The light across the face is slightly harder, but it is more even. The coverage is wider. But it isn’t any softer.

We can also feather the light away from the camera, towards the background. This will make the light across the face narrower and harder with deeper shadows. It is more akin to a split light when you do this. Let’s look at examples.

Feathering the light using a hard light source (an 11-inch deep zoom reflector)

Here I am using a hard light source to emphasize the shadow edges. On the left the light is pointed directly at the subject. In the middle the light has been pivoted towards the camera to cover a wider area of the face, opening up some of the shadows while at the same time making the shadow edge harder and more defined. Over on the right side I pivoted the light towards the background for another look that is even more shadowed and contrasty. Again notice that the nose shadow to the side has become very hard edged due to the light becoming much narrower.

Feathering becomes an even more powerful tool when working with multiple subjects in the photo. Here I have two subjects and a hard light.

Again, with the light pointed directly at the pair there is a strong falloff in light from left to right with deep shadows on both faces. By pivoting the light towards the camera the light evens out between the two faces as seen in the middle. Pivoting towards the background makes the difference in exposure between the subjects even farther apart.

Now let’s look at it with a softer light, this time a 2x3-foot softbox.

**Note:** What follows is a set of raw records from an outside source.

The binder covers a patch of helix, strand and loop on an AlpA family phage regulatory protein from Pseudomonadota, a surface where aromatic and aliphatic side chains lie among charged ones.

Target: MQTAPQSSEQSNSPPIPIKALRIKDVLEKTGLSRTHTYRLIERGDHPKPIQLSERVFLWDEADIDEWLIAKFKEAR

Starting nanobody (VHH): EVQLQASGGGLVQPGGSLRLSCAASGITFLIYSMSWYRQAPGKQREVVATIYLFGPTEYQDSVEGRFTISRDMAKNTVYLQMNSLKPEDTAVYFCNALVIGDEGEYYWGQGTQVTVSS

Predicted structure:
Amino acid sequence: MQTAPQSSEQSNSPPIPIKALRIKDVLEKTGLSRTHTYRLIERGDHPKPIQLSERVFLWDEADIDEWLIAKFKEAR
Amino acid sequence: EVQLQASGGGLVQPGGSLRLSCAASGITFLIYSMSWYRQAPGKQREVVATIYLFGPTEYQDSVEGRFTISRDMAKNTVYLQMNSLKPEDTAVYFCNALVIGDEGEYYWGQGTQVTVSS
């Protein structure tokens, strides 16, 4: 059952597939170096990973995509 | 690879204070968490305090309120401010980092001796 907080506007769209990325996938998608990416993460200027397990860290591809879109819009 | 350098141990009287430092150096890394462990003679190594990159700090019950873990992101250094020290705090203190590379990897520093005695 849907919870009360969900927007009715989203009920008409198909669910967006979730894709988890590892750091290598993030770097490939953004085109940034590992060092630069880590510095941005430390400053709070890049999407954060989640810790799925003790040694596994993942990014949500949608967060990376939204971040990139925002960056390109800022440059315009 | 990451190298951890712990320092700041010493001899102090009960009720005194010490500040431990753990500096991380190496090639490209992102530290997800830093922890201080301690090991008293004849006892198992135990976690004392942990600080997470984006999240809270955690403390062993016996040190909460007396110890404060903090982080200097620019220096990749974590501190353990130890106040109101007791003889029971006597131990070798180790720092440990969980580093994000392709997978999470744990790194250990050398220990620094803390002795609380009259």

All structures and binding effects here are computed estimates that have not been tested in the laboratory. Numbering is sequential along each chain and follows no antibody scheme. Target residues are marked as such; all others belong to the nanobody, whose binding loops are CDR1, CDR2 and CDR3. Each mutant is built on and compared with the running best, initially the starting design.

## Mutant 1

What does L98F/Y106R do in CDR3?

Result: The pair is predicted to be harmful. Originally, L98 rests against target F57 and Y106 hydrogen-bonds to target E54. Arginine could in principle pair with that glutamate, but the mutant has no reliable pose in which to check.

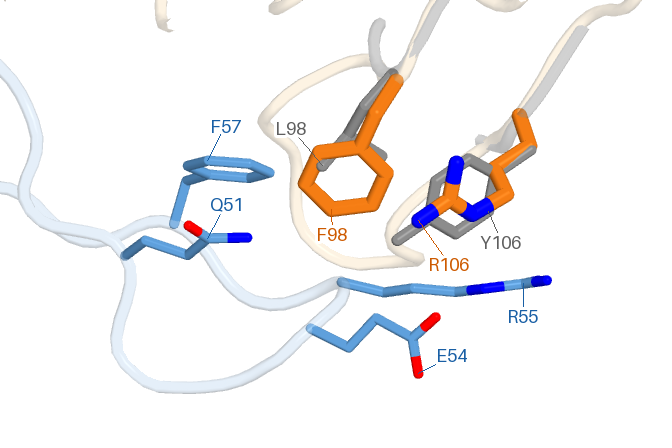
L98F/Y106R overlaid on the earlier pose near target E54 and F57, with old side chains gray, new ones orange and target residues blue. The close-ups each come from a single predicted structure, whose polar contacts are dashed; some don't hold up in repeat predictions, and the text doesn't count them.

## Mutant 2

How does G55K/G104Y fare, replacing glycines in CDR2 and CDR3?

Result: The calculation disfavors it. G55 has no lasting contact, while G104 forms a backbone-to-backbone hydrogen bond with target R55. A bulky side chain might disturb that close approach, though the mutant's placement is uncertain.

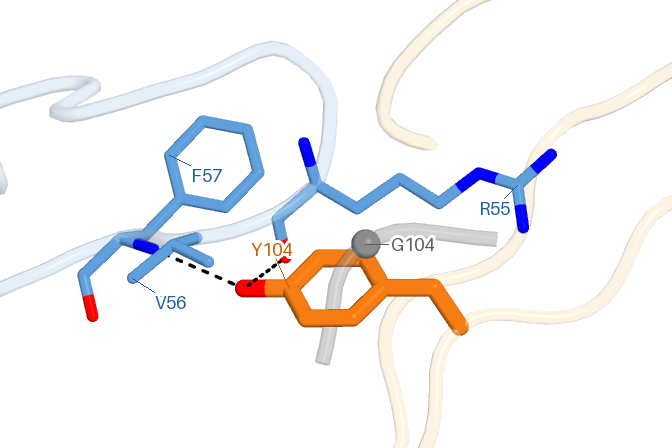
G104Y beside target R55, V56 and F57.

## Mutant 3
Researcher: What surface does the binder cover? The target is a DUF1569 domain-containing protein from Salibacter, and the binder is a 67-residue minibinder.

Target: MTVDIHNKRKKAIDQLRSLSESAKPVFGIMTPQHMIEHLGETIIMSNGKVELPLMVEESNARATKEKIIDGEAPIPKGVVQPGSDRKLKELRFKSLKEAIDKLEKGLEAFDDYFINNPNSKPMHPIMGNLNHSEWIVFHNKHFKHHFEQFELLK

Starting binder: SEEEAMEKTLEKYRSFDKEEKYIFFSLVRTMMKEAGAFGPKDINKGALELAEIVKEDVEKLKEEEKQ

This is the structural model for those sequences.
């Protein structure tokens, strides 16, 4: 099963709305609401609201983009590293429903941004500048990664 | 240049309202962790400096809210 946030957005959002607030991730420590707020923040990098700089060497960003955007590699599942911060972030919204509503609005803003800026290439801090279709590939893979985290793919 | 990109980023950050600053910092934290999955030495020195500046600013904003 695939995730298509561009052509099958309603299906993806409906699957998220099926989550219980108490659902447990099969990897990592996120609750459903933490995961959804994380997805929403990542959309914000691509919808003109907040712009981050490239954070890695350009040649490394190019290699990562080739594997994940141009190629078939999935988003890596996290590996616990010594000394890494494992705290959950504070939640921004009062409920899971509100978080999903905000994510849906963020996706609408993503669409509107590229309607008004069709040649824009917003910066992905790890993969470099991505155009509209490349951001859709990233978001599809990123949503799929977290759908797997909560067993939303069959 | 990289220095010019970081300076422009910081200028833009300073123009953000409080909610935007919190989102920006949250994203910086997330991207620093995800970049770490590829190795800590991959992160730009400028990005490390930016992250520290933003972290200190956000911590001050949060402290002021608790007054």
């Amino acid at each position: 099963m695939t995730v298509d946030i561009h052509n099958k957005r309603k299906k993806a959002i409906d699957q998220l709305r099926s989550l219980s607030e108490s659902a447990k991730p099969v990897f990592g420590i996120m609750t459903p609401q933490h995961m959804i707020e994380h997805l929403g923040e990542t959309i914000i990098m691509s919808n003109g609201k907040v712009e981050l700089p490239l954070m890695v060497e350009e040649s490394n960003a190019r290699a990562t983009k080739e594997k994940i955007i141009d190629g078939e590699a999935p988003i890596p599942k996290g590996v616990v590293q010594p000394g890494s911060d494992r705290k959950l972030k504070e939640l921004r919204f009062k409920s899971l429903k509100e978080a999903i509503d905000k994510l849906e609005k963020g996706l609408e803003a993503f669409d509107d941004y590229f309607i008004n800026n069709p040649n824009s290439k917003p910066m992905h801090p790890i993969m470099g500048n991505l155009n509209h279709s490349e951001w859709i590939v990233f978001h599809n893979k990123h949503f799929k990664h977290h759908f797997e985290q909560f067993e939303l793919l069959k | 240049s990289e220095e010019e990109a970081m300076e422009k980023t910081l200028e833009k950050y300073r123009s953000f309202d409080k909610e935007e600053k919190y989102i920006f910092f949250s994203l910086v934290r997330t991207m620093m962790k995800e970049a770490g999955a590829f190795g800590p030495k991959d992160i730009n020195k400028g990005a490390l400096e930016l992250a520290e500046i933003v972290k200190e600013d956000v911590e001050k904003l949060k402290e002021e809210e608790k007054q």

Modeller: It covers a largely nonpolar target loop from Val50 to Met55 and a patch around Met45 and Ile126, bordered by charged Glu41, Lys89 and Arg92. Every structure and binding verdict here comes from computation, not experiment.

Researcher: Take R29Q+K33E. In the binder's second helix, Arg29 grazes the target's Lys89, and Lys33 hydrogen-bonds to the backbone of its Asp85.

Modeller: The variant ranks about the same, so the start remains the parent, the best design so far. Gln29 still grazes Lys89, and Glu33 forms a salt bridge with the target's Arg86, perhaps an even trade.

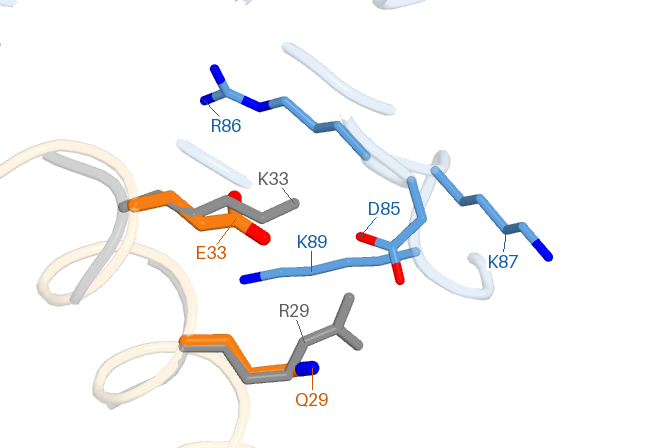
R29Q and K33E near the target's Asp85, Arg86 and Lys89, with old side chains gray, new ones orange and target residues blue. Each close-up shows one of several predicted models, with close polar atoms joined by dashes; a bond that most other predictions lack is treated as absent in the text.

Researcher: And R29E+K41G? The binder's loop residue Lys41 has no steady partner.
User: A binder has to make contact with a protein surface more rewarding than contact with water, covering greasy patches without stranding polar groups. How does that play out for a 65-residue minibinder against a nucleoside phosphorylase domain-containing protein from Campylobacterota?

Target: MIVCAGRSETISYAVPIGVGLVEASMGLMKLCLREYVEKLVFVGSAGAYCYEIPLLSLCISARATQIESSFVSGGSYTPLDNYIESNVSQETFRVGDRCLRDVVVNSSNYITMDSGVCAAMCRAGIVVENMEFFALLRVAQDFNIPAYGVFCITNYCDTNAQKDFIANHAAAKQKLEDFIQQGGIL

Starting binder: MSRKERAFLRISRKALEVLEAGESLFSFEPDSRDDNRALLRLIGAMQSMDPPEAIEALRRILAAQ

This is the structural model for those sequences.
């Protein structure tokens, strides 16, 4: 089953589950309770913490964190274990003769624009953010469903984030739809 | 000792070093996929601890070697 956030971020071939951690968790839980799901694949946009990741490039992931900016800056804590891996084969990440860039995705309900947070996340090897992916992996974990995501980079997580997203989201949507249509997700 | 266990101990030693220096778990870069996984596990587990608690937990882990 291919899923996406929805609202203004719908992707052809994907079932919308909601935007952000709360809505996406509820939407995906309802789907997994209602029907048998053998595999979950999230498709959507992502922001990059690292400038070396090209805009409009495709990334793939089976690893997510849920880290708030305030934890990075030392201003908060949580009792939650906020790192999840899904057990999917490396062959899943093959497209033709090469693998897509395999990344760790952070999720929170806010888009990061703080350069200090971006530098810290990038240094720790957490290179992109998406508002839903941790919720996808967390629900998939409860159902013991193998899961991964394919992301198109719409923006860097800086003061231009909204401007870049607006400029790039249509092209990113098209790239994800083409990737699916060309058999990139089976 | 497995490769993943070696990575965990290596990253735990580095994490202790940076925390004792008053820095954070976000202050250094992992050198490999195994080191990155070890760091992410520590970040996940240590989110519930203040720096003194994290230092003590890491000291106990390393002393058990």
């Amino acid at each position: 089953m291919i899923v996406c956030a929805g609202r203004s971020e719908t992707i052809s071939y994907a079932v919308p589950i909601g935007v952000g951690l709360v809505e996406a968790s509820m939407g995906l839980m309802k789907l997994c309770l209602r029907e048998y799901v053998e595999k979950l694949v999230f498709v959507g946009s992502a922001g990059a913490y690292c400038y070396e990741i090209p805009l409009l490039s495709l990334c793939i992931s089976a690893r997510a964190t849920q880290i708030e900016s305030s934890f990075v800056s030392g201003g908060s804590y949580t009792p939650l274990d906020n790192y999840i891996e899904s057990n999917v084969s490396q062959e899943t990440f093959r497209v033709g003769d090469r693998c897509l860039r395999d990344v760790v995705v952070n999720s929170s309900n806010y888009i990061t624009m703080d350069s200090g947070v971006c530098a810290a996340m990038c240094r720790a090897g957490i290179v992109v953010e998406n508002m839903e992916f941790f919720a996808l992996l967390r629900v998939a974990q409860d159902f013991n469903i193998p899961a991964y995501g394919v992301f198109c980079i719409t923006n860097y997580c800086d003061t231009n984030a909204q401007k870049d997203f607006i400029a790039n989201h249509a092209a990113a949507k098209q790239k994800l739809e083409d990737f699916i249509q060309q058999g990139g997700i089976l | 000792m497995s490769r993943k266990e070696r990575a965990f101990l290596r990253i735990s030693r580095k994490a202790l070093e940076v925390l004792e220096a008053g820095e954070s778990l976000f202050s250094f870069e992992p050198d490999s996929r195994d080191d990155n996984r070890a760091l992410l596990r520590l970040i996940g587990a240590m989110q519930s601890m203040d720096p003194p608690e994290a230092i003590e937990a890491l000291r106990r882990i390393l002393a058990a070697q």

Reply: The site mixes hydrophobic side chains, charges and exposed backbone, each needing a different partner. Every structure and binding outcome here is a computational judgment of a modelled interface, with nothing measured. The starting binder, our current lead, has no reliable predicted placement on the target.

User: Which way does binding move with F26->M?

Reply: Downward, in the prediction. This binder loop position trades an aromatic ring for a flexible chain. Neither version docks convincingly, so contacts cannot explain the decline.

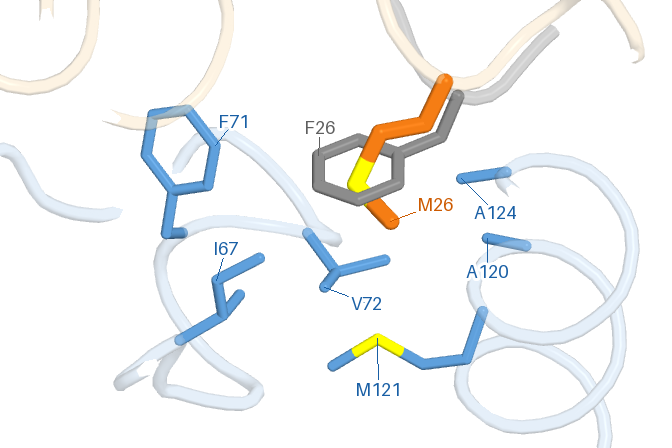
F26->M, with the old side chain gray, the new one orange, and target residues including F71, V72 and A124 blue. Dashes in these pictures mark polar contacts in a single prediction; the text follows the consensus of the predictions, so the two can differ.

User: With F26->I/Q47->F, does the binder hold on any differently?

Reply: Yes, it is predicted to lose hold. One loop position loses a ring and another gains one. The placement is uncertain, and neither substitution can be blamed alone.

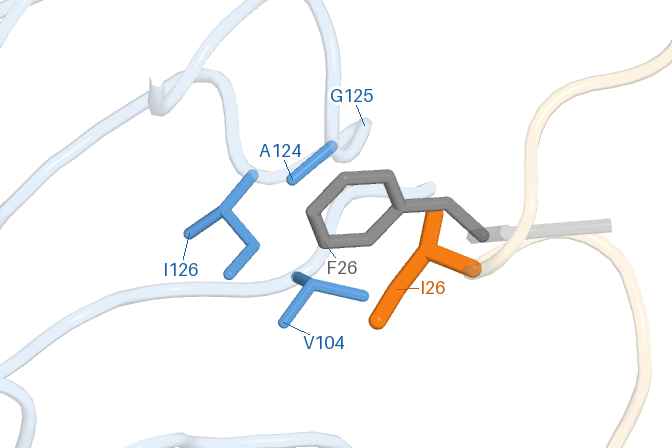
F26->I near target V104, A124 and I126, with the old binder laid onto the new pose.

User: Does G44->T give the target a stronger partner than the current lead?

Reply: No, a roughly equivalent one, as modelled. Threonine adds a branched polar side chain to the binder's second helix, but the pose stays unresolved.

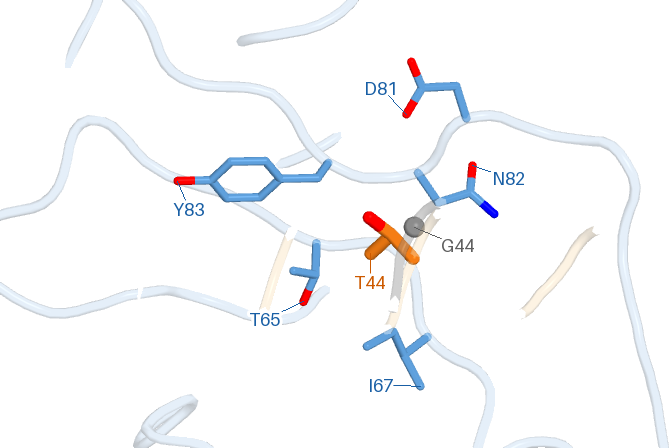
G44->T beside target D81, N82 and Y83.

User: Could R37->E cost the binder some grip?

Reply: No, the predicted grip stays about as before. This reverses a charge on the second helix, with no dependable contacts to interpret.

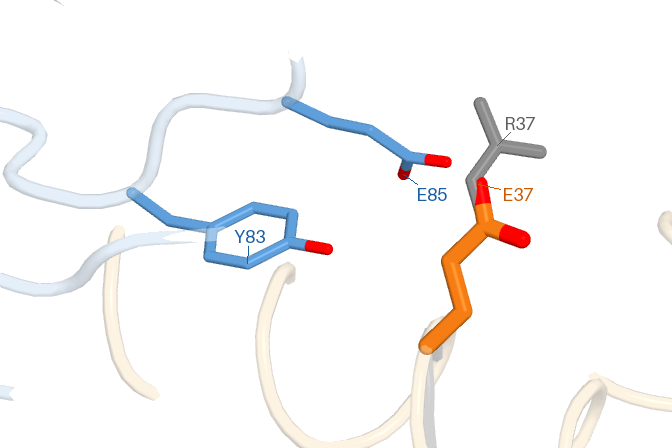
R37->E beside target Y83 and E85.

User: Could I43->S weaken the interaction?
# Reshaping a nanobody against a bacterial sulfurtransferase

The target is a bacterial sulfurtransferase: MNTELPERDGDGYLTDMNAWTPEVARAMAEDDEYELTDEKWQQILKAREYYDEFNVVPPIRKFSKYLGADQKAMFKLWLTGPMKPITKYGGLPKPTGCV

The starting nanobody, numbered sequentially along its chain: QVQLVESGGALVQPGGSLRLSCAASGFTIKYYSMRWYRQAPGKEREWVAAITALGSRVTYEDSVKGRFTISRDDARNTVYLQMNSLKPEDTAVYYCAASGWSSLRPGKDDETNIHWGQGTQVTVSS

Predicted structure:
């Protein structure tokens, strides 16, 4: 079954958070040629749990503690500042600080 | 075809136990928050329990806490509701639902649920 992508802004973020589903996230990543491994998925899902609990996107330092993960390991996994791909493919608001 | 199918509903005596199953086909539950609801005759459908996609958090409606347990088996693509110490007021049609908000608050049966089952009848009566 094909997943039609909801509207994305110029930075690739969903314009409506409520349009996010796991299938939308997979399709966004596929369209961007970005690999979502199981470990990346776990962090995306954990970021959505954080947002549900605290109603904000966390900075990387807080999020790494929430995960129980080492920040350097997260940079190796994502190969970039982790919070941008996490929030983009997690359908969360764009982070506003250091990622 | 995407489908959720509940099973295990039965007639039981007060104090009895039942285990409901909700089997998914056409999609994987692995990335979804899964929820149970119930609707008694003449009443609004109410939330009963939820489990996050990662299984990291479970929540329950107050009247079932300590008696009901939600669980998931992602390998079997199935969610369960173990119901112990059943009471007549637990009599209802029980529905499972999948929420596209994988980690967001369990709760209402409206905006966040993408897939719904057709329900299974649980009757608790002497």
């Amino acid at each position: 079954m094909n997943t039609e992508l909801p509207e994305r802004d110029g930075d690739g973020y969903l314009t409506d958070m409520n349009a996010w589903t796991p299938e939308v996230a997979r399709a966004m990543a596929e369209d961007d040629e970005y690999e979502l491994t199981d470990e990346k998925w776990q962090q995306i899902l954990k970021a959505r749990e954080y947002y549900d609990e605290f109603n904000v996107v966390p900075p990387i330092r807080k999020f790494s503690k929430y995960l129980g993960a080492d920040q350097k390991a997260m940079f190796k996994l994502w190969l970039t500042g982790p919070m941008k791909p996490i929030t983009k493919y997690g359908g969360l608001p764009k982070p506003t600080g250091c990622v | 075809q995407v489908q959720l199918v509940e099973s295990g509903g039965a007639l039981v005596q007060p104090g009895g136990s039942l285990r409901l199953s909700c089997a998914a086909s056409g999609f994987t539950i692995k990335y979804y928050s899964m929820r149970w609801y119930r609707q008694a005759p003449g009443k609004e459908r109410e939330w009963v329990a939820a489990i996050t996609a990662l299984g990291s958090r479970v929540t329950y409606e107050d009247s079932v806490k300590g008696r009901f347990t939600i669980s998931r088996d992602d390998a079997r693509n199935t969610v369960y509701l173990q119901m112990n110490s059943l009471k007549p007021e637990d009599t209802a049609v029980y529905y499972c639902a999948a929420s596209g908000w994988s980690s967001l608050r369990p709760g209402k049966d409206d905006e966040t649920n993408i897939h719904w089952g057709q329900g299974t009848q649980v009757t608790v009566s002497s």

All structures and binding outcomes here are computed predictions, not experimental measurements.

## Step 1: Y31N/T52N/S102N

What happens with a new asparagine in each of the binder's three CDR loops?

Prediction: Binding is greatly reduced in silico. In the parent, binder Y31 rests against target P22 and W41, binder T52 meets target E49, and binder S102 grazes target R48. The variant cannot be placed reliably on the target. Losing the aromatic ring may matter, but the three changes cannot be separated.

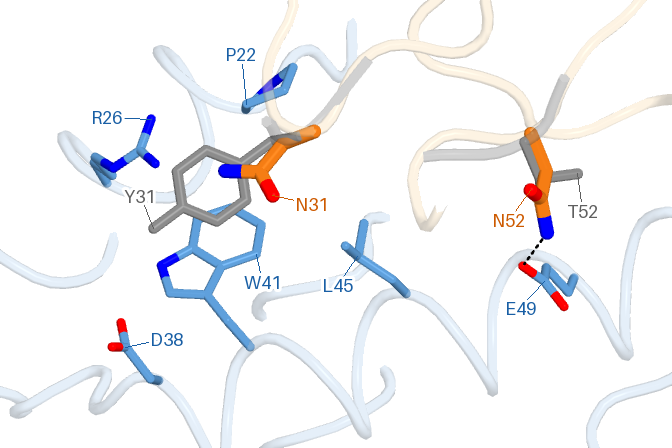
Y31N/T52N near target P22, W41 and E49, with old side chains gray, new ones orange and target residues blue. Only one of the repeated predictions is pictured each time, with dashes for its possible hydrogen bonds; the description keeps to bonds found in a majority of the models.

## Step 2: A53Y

This time I changed the order and you will see why in a moment. I started out the same with the softbox pointed directly at the subjects. Turning it towards the background exacerbated the problem of uneven exposure on the two subjects. Feathering the light towards the camera for the third image evened out the exposure. And in the bonus image I turned the light even more towards the camera and you can see that this lit up the subject farther from the light more than the subject closer to the light.

Here is a diagram to help explain.

There is your control via feathering.


When your big light just ain't so big

Lighting a group

We all know that a large light in close to the subject is a soft light. As we move the light back away from the subject a couple of things happen. First, the light gets deeper. Second, the light gets smaller.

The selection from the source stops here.